TASK DESCRIPTION: Produce a faithful copy of the data, one that leaves out the pictures.

Data entries:
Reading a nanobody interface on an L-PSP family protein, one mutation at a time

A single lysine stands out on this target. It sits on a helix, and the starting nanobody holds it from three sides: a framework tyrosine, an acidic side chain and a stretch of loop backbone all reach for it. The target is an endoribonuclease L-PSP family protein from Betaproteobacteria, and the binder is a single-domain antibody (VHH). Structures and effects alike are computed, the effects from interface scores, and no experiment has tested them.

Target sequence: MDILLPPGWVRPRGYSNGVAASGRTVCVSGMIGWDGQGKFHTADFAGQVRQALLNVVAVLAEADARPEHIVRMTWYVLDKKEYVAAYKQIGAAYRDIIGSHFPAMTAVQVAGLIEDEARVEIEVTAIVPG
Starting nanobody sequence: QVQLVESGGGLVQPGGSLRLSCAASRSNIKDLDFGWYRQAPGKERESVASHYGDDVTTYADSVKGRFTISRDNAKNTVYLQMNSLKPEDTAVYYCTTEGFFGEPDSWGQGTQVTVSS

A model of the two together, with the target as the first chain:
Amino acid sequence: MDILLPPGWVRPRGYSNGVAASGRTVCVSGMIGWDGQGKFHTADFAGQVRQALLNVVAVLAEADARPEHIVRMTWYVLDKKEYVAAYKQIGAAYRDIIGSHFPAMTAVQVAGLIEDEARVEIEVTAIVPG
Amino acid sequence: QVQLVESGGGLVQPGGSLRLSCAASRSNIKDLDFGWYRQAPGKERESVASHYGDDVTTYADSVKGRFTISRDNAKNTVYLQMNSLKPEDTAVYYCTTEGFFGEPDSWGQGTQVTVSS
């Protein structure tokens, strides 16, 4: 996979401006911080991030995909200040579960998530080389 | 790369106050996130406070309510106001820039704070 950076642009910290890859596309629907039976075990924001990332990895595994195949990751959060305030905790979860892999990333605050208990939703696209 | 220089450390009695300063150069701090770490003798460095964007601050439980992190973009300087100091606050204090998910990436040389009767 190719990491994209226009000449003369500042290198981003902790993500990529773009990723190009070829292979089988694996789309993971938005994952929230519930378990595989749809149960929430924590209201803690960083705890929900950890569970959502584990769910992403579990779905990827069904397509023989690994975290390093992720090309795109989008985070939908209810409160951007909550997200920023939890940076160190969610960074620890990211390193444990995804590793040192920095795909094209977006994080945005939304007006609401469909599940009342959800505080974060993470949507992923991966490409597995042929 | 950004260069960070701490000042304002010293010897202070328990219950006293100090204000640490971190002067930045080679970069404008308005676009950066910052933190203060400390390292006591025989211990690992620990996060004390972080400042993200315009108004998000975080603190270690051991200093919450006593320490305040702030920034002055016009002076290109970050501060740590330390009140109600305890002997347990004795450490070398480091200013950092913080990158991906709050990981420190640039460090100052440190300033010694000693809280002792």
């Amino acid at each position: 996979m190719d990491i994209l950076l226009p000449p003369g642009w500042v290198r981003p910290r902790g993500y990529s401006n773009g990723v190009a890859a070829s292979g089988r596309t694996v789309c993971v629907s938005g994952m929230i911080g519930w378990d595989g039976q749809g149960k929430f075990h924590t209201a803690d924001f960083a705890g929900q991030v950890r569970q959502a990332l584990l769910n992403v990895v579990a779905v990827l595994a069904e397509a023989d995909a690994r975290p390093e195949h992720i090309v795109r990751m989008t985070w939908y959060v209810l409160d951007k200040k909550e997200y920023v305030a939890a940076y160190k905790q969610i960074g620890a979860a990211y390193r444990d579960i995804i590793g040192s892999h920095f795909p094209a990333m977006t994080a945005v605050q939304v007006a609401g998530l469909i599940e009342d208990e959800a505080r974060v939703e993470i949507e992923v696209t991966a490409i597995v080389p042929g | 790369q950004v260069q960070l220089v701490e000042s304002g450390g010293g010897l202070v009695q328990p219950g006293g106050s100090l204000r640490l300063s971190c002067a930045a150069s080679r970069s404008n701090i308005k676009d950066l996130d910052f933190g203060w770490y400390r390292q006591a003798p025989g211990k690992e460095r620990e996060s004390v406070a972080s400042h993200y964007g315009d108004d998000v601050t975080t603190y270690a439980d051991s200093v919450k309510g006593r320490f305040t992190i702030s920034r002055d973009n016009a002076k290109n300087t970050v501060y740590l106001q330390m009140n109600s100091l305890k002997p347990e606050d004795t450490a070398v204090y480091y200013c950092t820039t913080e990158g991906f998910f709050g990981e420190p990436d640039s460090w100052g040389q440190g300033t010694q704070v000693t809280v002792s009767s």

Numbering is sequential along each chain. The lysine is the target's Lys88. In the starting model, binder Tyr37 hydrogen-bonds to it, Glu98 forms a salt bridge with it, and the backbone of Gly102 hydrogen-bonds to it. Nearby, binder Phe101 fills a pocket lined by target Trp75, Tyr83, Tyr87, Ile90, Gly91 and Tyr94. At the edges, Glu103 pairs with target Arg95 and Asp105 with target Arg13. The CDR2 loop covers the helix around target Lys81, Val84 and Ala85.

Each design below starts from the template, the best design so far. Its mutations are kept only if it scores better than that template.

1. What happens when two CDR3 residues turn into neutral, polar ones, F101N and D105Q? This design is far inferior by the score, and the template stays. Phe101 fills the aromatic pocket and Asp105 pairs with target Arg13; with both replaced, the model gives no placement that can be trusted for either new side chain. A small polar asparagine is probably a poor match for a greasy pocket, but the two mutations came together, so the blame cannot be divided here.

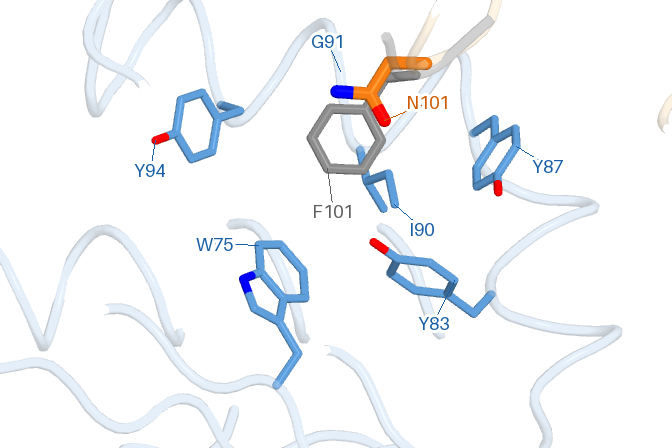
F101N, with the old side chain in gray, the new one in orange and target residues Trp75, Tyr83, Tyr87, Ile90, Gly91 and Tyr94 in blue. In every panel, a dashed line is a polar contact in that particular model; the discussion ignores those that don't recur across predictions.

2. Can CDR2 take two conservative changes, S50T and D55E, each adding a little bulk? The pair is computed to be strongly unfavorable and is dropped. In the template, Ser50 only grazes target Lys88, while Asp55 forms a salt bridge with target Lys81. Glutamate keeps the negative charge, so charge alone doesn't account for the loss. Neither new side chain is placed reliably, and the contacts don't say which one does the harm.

TASK RESPONSE:
Reading a nanobody interface on an L-PSP family protein, one mutation at a time

A single lysine stands out on this target. It sits on a helix, and the starting nanobody holds it from three sides: a framework tyrosine, an acidic side chain and a stretch of loop backbone all reach for it. The target is an endoribonuclease L-PSP family protein from Betaproteobacteria, and the binder is a single-domain antibody (VHH). Structures and effects alike are computed, the effects from interface scores, and no experiment has tested them.

Target sequence: MDILLPPGWVRPRGYSNGVAASGRTVCVSGMIGWDGQGKFHTADFAGQVRQALLNVVAVLAEADARPEHIVRMTWYVLDKKEYVAAYKQIGAAYRDIIGSHFPAMTAVQVAGLIEDEARVEIEVTAIVPG
Starting nanobody sequence: QVQLVESGGGLVQPGGSLRLSCAASRSNIKDLDFGWYRQAPGKERESVASHYGDDVTTYADSVKGRFTISRDNAKNTVYLQMNSLKPEDTAVYYCTTEGFFGEPDSWGQGTQVTVSS

A model of the two together, with the target as the first chain:
Amino acid sequence: MDILLPPGWVRPRGYSNGVAASGRTVCVSGMIGWDGQGKFHTADFAGQVRQALLNVVAVLAEADARPEHIVRMTWYVLDKKEYVAAYKQIGAAYRDIIGSHFPAMTAVQVAGLIEDEARVEIEVTAIVPG
Amino acid sequence: QVQLVESGGGLVQPGGSLRLSCAASRSNIKDLDFGWYRQAPGKERESVASHYGDDVTTYADSVKGRFTISRDNAKNTVYLQMNSLKPEDTAVYYCTTEGFFGEPDSWGQGTQVTVSS
């Protein structure tokens, strides 16, 4: 996979401006911080991030995909200040579960998530080389 | 790369106050996130406070309510106001820039704070 950076642009910290890859596309629907039976075990924001990332990895595994195949990751959060305030905790979860892999990333605050208990939703696209 | 220089450390009695300063150069701090770490003798460095964007601050439980992190973009300087100091606050204090998910990436040389009767 190719990491994209226009000449003369500042290198981003902790993500990529773009990723190009070829292979089988694996789309993971938005994952929230519930378990595989749809149960929430924590209201803690960083705890929900950890569970959502584990769910992403579990779905990827069904397509023989690994975290390093992720090309795109989008985070939908209810409160951007909550997200920023939890940076160190969610960074620890990211390193444990995804590793040192920095795909094209977006994080945005939304007006609401469909599940009342959800505080974060993470949507992923991966490409597995042929 | 950004260069960070701490000042304002010293010897202070328990219950006293100090204000640490971190002067930045080679970069404008308005676009950066910052933190203060400390390292006591025989211990690992620990996060004390972080400042993200315009108004998000975080603190270690051991200093919450006593320490305040702030920034002055016009002076290109970050501060740590330390009140109600305890002997347990004795450490070398480091200013950092913080990158991906709050990981420190640039460090100052440190300033010694000693809280002792």
């Amino acid at each position: 996979m190719d990491i994209l950076l226009p000449p003369g642009w500042v290198r981003p910290r902790g993500y990529s401006n773009g990723v190009a890859a070829s292979g089988r596309t694996v789309c993971v629907s938005g994952m929230i911080g519930w378990d595989g039976q749809g149960k929430f075990h924590t209201a803690d924001f960083a705890g929900q991030v950890r569970q959502a990332l584990l769910n992403v990895v579990a779905v990827l595994a069904e397509a023989d995909a690994r975290p390093e195949h992720i090309v795109r990751m989008t985070w939908y959060v209810l409160d951007k200040k909550e997200y920023v305030a939890a940076y160190k905790q969610i960074g620890a979860a990211y390193r444990d579960i995804i590793g040192s892999h920095f795909p094209a990333m977006t994080a945005v605050q939304v007006a609401g998530l469909i599940e009342d208990e959800a505080r974060v939703e993470i949507e992923v696209t991966a490409i597995v080389p042929g | 790369q950004v260069q960070l220089v701490e000042s304002g450390g010293g010897l202070v009695q328990p219950g006293g106050s100090l204000r640490l300063s971190c002067a930045a150069s080679r970069s404008n701090i308005k676009d950066l996130d910052f933190g203060w770490y400390r390292q006591a003798p025989g211990k690992e460095r620990e996060s004390v406070a972080s400042h993200y964007g315009d108004d998000v601050t975080t603190y270690a439980d051991s200093v919450k309510g006593r320490f305040t992190i702030s920034r002055d973009n016009a002076k290109n300087t970050v501060y740590l106001q330390m009140n109600s100091l305890k002997p347990e606050d004795t450490a070398v204090y480091y200013c950092t820039t913080e990158g991906f998910f709050g990981e420190p990436d640039s460090w100052g040389q440190g300033t010694q704070v000693t809280v002792s009767s």

Numbering is sequential along each chain. The lysine is the target's Lys88. In the starting model, binder Tyr37 hydrogen-bonds to it, Glu98 forms a salt bridge with it, and the backbone of Gly102 hydrogen-bonds to it. Nearby, binder Phe101 fills a pocket lined by target Trp75, Tyr83, Tyr87, Ile90, Gly91 and Tyr94. At the edges, Glu103 pairs with target Arg95 and Asp105 with target Arg13. The CDR2 loop covers the helix around target Lys81, Val84 and Ala85.

Each design below starts from the template, the best design so far. Its mutations are kept only if it scores better than that template.

1. What happens when two CDR3 residues turn into neutral, polar ones, F101N and D105Q? This design is far inferior by the score, and the template stays. Phe101 fills the aromatic pocket and Asp105 pairs with target Arg13; with both replaced, the model gives no placement that can be trusted for either new side chain. A small polar asparagine is probably a poor match for a greasy pocket, but the two mutations came together, so the blame cannot be divided here.

F101N, with the old side chain in gray, the new one in orange and target residues Trp75, Tyr83, Tyr87, Ile90, Gly91 and Tyr94 in blue. In every panel, a dashed line is a polar contact in that particular model; the discussion ignores those that don't recur across predictions.

2. Can CDR2 take two conservative changes, S50T and D55E, each adding a little bulk? The pair is computed to be strongly unfavorable and is dropped. In the template, Ser50 only grazes target Lys88, while Asp55 forms a salt bridge with target Lys81. Glutamate keeps the negative charge, so charge alone doesn't account for the loss. Neither new side chain is placed reliably, and the contacts don't say which one does the harm.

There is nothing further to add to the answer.